Not only does the buttermilk in this recipe keep every bite moist and fluffy, it also keeps the cherries bright red even after baking.


16 muffins



  • 1/2 cup dried cherries, coarsely chopped
  • 3/4 cup buttermilk
  • 2 cups all-purpose flour
  • 2 teaspoons baking powder
  • 1 teaspoon baking soda
  • 1/4 teaspoon salt
  • 6 tablespoons butter, softened
  • 2/3 cup Granulated Sugar
  • 1 egg
  • 1/4 teaspoon almond extract
  • 1/2 teaspoon vanilla extract

Streusel Topping

  • 1/4 cup Light Brown Sugar
  • 1/4 cup almonds, chopped
  • 3 tablespoons all-purpose flour
  • 1/2 teaspoon cinnamon
  • 2 tablespoons cold butter



Preheat oven to 350° F. Grease 16 muffin cups or line with paper baking liners.

In large mixing bowl, combine flour, baking powder, baking soda, and salt; whisk lightly to blend.

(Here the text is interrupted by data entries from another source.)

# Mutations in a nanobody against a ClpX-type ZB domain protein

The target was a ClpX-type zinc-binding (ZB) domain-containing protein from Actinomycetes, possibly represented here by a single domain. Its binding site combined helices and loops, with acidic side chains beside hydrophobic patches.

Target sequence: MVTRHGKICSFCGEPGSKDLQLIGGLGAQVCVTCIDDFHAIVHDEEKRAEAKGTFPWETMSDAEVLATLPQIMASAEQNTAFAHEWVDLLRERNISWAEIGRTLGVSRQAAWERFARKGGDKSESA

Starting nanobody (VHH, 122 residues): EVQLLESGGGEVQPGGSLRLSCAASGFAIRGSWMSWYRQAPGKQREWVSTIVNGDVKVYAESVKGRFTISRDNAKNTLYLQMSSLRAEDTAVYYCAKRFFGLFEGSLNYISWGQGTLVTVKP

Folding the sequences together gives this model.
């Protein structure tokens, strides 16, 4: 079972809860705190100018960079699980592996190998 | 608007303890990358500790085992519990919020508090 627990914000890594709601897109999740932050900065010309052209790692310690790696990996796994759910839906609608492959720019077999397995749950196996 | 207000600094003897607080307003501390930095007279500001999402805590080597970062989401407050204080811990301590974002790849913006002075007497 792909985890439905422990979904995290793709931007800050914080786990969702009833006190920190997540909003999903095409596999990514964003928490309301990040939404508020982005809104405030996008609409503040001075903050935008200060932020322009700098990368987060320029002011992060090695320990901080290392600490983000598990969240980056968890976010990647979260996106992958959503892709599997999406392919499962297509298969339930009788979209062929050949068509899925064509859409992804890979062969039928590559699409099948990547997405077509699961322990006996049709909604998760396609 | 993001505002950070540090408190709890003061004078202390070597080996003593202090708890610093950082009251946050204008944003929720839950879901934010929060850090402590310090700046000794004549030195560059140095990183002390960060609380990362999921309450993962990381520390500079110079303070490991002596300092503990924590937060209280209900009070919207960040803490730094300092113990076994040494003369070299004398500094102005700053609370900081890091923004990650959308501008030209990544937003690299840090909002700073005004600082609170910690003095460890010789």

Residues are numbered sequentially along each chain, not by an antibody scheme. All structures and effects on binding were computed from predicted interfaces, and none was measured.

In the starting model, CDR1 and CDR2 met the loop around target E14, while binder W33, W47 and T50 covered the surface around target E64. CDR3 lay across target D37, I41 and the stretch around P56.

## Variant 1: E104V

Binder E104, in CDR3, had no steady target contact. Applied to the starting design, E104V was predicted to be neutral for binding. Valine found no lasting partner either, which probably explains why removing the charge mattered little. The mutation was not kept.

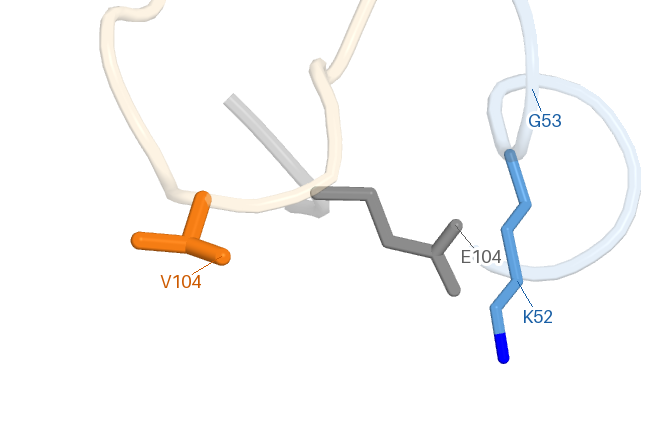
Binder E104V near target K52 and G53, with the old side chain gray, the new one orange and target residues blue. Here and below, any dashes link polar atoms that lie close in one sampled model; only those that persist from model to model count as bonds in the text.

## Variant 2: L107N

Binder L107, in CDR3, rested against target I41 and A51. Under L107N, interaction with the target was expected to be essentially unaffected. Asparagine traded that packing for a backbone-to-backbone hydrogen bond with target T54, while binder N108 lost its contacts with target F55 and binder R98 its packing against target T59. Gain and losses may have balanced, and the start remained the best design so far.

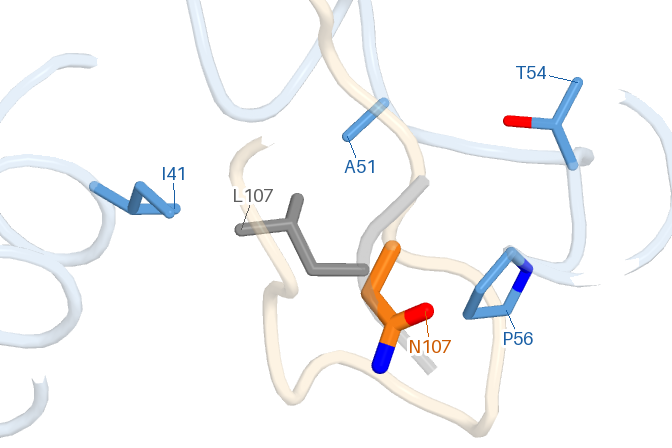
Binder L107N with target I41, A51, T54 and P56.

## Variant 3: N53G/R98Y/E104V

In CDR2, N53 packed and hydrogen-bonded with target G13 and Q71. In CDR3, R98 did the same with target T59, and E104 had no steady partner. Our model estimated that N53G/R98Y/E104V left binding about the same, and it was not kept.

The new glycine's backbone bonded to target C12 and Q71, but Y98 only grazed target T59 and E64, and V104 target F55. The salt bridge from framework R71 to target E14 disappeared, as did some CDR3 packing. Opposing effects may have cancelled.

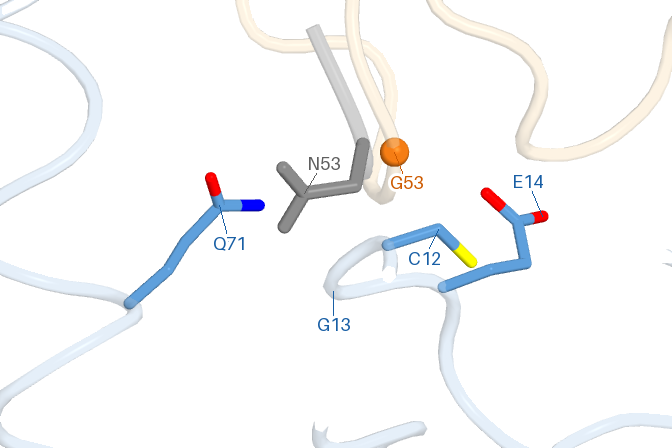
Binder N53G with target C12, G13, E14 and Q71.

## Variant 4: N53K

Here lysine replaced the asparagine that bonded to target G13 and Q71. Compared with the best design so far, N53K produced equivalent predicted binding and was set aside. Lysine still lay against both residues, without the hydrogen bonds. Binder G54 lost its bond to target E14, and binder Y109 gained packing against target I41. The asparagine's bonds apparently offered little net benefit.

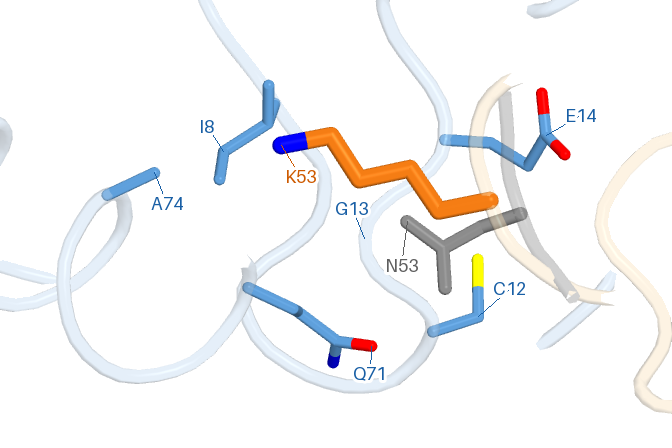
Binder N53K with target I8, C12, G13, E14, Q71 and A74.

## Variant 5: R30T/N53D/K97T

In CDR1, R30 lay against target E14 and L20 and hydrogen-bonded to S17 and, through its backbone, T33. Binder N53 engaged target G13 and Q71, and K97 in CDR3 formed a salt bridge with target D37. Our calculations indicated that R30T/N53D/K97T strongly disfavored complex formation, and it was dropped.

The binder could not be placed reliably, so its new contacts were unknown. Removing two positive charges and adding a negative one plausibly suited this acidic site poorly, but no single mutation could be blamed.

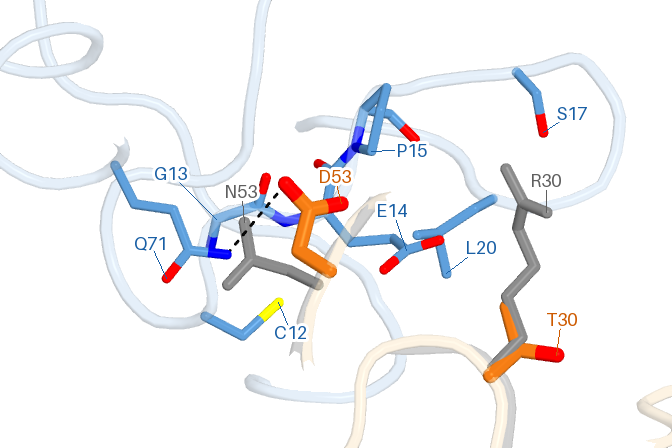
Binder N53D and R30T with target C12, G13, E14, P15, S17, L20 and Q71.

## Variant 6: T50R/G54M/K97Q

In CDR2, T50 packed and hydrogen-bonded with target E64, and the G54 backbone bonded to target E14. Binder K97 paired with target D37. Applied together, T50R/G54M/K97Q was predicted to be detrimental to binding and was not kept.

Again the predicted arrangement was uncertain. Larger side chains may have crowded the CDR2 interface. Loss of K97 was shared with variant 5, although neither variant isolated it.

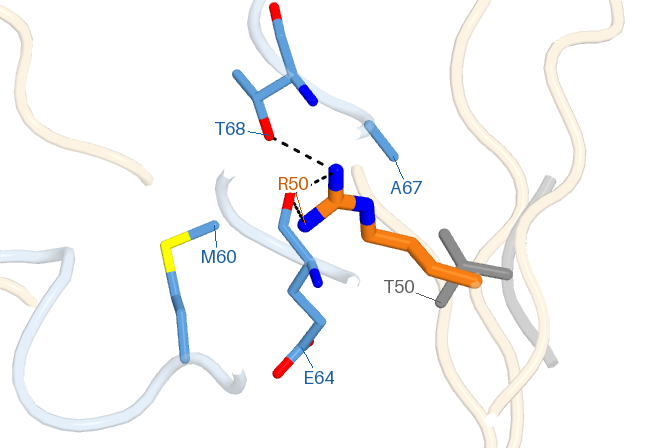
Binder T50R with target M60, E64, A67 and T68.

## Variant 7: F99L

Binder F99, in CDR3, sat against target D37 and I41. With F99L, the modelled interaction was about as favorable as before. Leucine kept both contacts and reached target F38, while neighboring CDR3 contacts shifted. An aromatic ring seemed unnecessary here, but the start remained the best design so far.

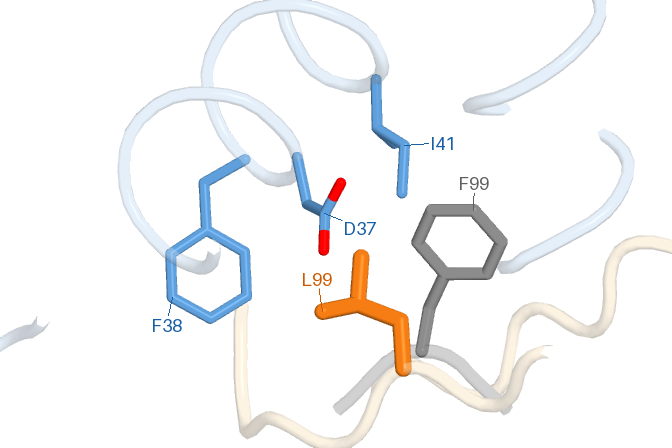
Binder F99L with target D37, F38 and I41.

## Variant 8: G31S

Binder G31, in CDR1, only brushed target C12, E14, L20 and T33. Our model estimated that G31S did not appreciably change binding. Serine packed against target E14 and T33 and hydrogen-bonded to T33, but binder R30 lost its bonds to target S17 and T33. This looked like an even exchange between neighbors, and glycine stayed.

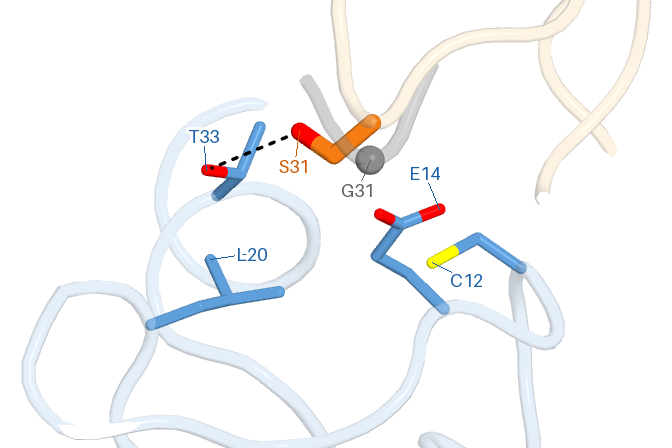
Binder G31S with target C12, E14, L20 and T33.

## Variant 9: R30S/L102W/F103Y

In a separate bowl, cream together butter and sugar on medium speed 1 minute. Add egg, vanilla, and almond extracts and beat one minute. Stir in cherries and buttermilk then stir in flour mixture just until blended.

Fill the prepared muffin cups two-thirds full with batter (45 g each, if scaling). Sprinkle each with about 1 1/2 teaspoons of streusel topping, pressing topping lightly into the batter

Bake 22-25 minutes or until toothpick inserted in center comes out clean.

Streusel Topping

In a small bowl, combine sugar, chopped almonds, flour and cinnamon. Cut in cold butter with the back of a fork or using 2 knives until mixture is crumbly. Chill until ready to use.


If you do not have buttermilk available, make sour milk by combining 2 ½ teaspoons lemon juice or white vinegar with enough milk to make 3/4 cup. Let stand 5 minutes before using.